Figure 8 illustrates results of a simulation of an antenna arrangement 1 in the form of a graph. The simulation is performed in an arrangement where the second antenna 3 is within an illumination field (e.g. the second antenna 3 may be arranged in front of the first antenna 2) of the first antenna 2, so that the second antenna 3 is illuminated with a plane RF wave. The simulation is performed so to evaluate the "invisibility" of the second antenna 3 relative to the first antenna 2, in other words, the simulation is performed so to evaluate whether the second antenna 3 disturbs the operation of the first antenna 2 in the antenna arrangement 1. In Figure 8 there is illustrated a graph showing results of a simulation performed on two embodiments of the second antenna 3 operating at a frequency of 1 GHz, a first embodiment having a meandering line 6' with two turn portions 8 and a second embodiment having a meandering line 6' with four turn portions 8. Values of the radar cross section are calculated for a frequency band of 0.5-12 GHz which are shown on the x-axis on the graph. Further as a reference to the simulation of the performance of the antenna arrangement 1, the maximum radar cross section values of a conventional half wave dipole, operating at a frequency of 1 GHz is also evaluated (and disclosed in Figure 8, denoted "reference dipole"). It should be noted that Figure 8 is only an illustrative embodiment and the disclosure is not limited to these embodiments and may be varied at least within the scope of the disclosure herein.

Figure 8 shows that specifically in higher frequency bands (8-12 GHz) the second antenna 3 provides for an improved "invisibility" performance compared to the reference conventional half-wave dipole antenna. At a frequency of 10 GHz there is approximately a 16 dB radar cross section reduction (this is denoted in the graph) of the two embodiments of the second antenna 3 compared to the reference dipole. Accordingly, the second antenna 3 according to the present disclosure provides for an improved "invisibility" compared to a conventional dipole.

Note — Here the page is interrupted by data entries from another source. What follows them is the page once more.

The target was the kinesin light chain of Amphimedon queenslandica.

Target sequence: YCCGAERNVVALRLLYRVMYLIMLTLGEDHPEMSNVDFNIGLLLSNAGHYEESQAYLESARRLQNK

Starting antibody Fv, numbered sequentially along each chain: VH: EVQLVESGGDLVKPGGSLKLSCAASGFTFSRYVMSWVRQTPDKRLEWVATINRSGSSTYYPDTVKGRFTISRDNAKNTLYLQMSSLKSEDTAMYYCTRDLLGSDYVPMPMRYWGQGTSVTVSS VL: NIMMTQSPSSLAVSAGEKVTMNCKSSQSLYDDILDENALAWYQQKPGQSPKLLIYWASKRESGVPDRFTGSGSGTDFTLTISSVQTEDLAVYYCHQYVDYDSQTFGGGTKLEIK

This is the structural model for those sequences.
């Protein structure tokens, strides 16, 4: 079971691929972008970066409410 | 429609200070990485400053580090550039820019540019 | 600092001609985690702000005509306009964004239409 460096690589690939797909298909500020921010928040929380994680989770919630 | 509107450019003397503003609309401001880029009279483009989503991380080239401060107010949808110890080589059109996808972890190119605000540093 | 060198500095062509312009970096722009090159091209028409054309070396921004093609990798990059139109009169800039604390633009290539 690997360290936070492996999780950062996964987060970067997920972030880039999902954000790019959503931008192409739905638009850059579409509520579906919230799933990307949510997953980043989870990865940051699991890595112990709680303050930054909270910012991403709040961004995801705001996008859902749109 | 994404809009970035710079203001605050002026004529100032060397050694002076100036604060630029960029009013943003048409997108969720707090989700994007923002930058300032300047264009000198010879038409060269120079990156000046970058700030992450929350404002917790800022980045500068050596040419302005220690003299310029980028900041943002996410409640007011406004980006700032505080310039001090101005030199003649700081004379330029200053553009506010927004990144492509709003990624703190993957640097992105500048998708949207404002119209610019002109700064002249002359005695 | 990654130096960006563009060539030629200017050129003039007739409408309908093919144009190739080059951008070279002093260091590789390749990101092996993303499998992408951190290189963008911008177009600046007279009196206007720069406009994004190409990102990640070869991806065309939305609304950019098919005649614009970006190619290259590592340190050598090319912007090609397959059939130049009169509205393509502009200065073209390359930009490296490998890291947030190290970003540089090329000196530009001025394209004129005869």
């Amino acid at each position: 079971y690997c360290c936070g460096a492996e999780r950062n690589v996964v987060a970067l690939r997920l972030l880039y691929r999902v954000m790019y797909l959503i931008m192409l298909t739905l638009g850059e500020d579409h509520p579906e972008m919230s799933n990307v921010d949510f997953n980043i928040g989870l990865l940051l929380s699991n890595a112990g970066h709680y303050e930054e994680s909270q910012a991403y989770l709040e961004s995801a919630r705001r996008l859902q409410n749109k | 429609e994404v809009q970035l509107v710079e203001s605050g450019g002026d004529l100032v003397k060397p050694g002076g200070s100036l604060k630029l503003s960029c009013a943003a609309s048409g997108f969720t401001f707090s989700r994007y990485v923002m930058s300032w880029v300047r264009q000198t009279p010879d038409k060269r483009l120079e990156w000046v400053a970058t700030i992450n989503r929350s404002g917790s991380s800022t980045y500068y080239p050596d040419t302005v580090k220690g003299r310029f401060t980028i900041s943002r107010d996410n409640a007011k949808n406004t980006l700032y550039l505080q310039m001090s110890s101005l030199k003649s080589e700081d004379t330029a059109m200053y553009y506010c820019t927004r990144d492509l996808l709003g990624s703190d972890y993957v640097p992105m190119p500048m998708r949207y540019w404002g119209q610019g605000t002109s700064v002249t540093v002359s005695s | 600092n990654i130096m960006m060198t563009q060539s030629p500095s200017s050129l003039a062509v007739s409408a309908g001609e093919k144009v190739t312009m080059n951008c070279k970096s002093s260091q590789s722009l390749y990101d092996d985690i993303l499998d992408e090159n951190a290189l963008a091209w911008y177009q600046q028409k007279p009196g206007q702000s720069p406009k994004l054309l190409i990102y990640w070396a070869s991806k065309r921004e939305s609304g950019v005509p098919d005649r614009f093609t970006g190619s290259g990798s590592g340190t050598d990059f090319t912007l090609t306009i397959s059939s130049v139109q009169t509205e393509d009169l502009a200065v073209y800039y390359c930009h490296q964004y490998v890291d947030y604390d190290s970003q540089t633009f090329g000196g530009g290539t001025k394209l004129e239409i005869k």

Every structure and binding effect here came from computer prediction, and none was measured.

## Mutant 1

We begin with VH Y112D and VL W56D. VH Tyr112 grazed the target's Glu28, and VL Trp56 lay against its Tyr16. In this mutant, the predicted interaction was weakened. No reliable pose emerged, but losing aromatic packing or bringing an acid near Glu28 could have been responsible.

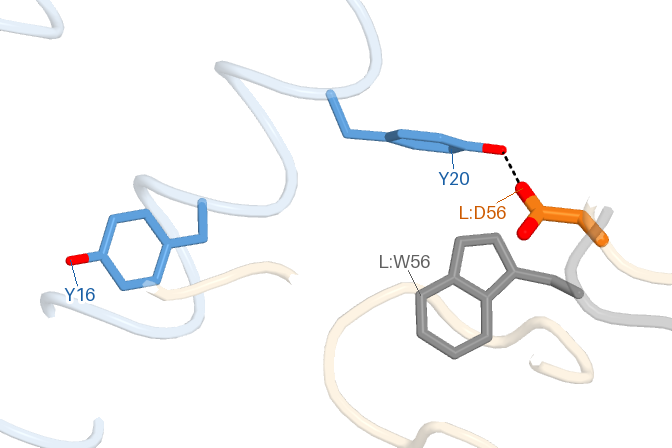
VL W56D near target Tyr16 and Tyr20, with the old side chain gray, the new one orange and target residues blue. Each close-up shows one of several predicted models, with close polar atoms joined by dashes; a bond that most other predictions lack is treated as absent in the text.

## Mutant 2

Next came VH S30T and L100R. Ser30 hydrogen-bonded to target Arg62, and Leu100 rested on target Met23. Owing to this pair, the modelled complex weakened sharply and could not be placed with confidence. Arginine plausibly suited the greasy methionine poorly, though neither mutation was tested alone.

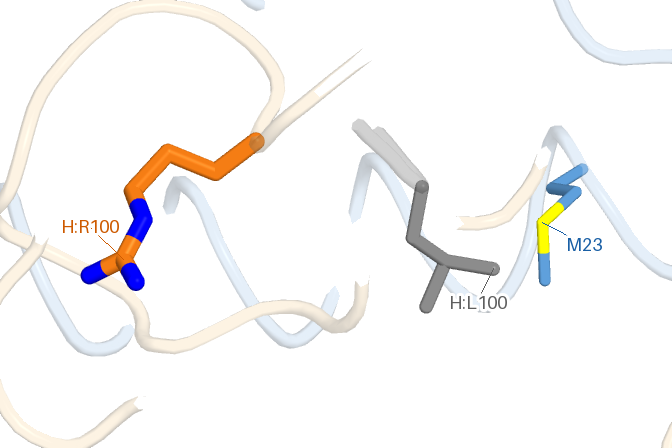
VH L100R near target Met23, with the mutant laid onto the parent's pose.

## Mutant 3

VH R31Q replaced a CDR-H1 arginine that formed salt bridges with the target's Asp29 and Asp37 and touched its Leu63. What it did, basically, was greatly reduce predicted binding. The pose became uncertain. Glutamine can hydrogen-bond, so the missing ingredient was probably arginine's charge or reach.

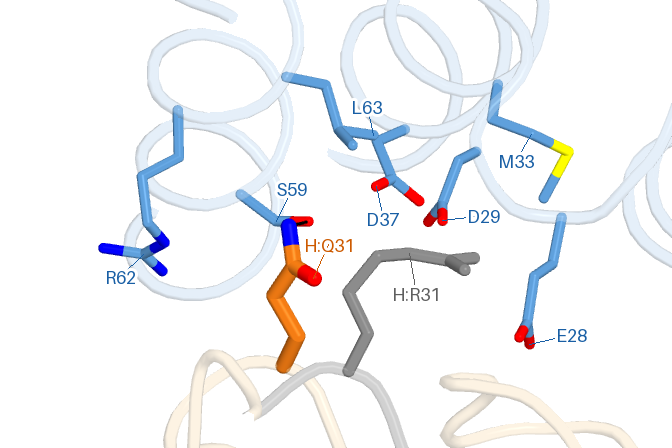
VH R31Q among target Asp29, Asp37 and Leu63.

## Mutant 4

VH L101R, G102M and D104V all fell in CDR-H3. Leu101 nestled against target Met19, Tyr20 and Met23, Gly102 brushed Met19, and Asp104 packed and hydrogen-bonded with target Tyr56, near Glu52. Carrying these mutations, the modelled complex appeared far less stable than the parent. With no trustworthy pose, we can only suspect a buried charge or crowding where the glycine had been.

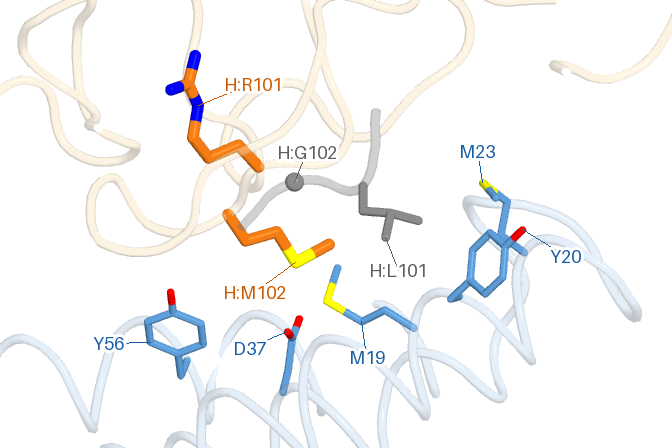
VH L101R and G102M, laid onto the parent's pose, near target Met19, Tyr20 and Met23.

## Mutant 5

Thus, in the frequency ranges of the first antenna 2 which are higher than of the second antenna 3, the second antenna 3 according to the present disclosure provides for less disturbance of to an RF signal illuminated from behind compared to a conventional dipole structure.

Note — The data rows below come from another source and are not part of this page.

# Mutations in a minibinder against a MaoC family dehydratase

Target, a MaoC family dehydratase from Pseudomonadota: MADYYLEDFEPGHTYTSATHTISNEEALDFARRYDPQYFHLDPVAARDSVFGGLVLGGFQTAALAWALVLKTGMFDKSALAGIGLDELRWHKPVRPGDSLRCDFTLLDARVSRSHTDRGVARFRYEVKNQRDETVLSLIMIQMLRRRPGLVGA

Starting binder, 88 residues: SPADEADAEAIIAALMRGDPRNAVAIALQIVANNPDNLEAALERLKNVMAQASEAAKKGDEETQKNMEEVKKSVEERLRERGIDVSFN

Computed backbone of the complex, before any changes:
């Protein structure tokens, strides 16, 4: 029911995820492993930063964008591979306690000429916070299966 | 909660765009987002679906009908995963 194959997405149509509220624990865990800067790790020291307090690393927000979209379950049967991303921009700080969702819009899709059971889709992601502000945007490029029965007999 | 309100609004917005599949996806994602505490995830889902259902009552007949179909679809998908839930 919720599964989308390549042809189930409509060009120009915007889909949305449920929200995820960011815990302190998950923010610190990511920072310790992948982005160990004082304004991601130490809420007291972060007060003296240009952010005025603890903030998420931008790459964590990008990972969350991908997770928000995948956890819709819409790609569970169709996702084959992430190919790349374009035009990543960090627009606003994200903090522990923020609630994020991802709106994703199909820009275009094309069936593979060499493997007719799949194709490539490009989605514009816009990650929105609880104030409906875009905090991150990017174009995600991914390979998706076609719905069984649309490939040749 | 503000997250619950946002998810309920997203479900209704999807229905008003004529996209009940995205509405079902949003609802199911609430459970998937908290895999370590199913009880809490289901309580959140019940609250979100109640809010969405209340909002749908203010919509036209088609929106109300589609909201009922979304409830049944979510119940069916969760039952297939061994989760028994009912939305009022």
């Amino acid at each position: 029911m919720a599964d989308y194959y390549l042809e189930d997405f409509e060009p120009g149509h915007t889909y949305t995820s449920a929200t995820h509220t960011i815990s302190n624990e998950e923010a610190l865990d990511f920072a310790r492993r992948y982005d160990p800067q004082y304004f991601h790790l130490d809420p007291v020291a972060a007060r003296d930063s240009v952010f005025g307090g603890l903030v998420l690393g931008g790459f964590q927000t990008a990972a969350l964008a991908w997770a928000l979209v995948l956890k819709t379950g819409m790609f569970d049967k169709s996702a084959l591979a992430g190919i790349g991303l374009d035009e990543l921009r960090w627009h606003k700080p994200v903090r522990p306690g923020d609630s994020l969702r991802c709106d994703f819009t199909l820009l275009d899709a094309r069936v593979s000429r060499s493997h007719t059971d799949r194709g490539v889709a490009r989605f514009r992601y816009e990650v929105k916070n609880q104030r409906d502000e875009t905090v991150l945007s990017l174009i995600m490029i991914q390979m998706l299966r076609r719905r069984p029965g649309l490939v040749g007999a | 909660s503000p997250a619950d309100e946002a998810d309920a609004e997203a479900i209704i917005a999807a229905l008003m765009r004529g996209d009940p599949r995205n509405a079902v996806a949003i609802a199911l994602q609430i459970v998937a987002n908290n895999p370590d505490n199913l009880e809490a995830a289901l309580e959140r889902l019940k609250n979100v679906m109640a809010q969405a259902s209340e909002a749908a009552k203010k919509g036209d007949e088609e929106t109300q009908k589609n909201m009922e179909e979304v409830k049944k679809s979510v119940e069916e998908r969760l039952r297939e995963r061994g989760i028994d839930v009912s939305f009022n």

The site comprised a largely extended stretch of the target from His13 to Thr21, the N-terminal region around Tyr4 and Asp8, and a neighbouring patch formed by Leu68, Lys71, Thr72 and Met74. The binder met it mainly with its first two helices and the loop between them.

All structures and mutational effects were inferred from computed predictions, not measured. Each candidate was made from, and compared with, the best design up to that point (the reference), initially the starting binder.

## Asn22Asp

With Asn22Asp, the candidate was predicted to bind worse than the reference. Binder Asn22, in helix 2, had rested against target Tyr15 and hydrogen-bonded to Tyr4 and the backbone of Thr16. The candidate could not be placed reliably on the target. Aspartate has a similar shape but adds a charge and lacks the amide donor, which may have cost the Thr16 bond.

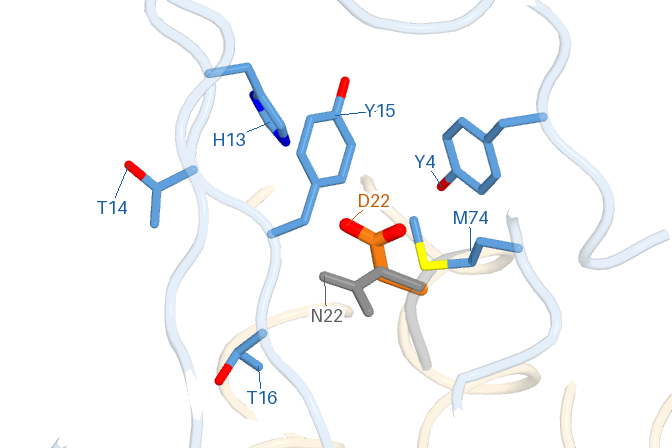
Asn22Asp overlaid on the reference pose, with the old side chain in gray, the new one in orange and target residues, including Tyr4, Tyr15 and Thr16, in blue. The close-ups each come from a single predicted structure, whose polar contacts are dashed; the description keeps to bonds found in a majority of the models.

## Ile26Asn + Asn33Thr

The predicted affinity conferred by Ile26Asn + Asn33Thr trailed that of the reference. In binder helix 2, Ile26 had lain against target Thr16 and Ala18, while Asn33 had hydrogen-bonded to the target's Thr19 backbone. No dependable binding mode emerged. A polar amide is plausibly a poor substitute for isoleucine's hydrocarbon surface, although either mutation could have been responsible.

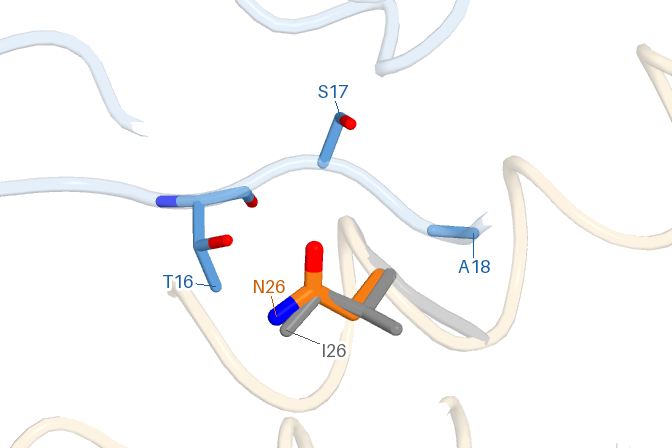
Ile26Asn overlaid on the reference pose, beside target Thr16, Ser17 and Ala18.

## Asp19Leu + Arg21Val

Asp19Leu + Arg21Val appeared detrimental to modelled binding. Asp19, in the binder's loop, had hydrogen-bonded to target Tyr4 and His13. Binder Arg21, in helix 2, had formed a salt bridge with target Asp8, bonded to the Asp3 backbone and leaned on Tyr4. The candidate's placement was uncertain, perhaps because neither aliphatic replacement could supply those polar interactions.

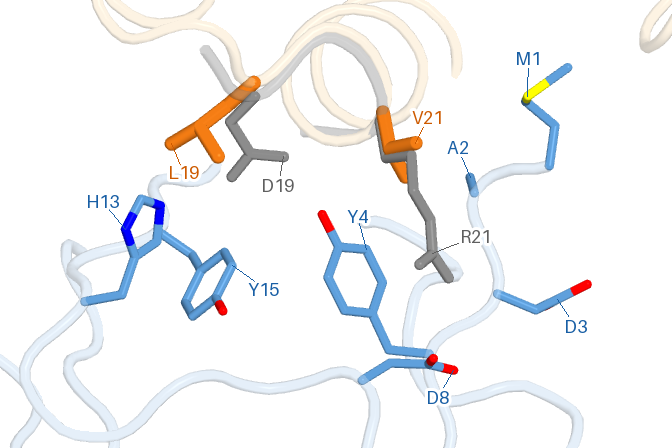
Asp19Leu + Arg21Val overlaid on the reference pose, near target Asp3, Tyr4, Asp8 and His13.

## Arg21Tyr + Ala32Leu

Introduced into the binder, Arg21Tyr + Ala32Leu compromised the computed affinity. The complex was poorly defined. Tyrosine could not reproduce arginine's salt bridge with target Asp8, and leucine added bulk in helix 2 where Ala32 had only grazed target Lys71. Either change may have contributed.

Figure 9 shows results of a simulation of the two embodiments of the second antenna 3 with differing reactive load sections 6 and the reference dipole operating at a frequency of 1 GHz. The evaluated parameter is the antenna return loss denoted by Sn over frequency. The first embodiment is a second antenna 3 having a reactive load section 6 being a meandering line with 2 turn-portions and the second embodiment is a second antenna 3 having a reactive load section 6 being a meandering line with 4 turn portions. The graph shows that the three antennas perform similarly at 1 GHz. In other words, the "segmented" structure of the present disclosure provides for the same performance as a conventional dipole structure. Accordingly, Figures 8 and 9 show that the second antenna 3 as disclosed herein provide for a reduced disturbance towards the first antenna 2, i.e., provides a higher invisibility compared to the reference dipole, while having a similar performance with respect to reflected power compared to the reference dipole. Accordingly, the second antenna 3 as disclosed herein provides for an improved performance compared to a conventional dipole structure.

Figure 10a shows a fixed installation 100 comprising the antenna arrangement 1 in accordance with an embodiment of the present disclosure. The fixed installation 100 may be a base station.

Figure 10b shows a vehicle 200 comprising the antenna arrangement 1 in accordance with an embodiment of the present disclosure. The vehicle may be a ship, ground vehicle or an airborne vehicle.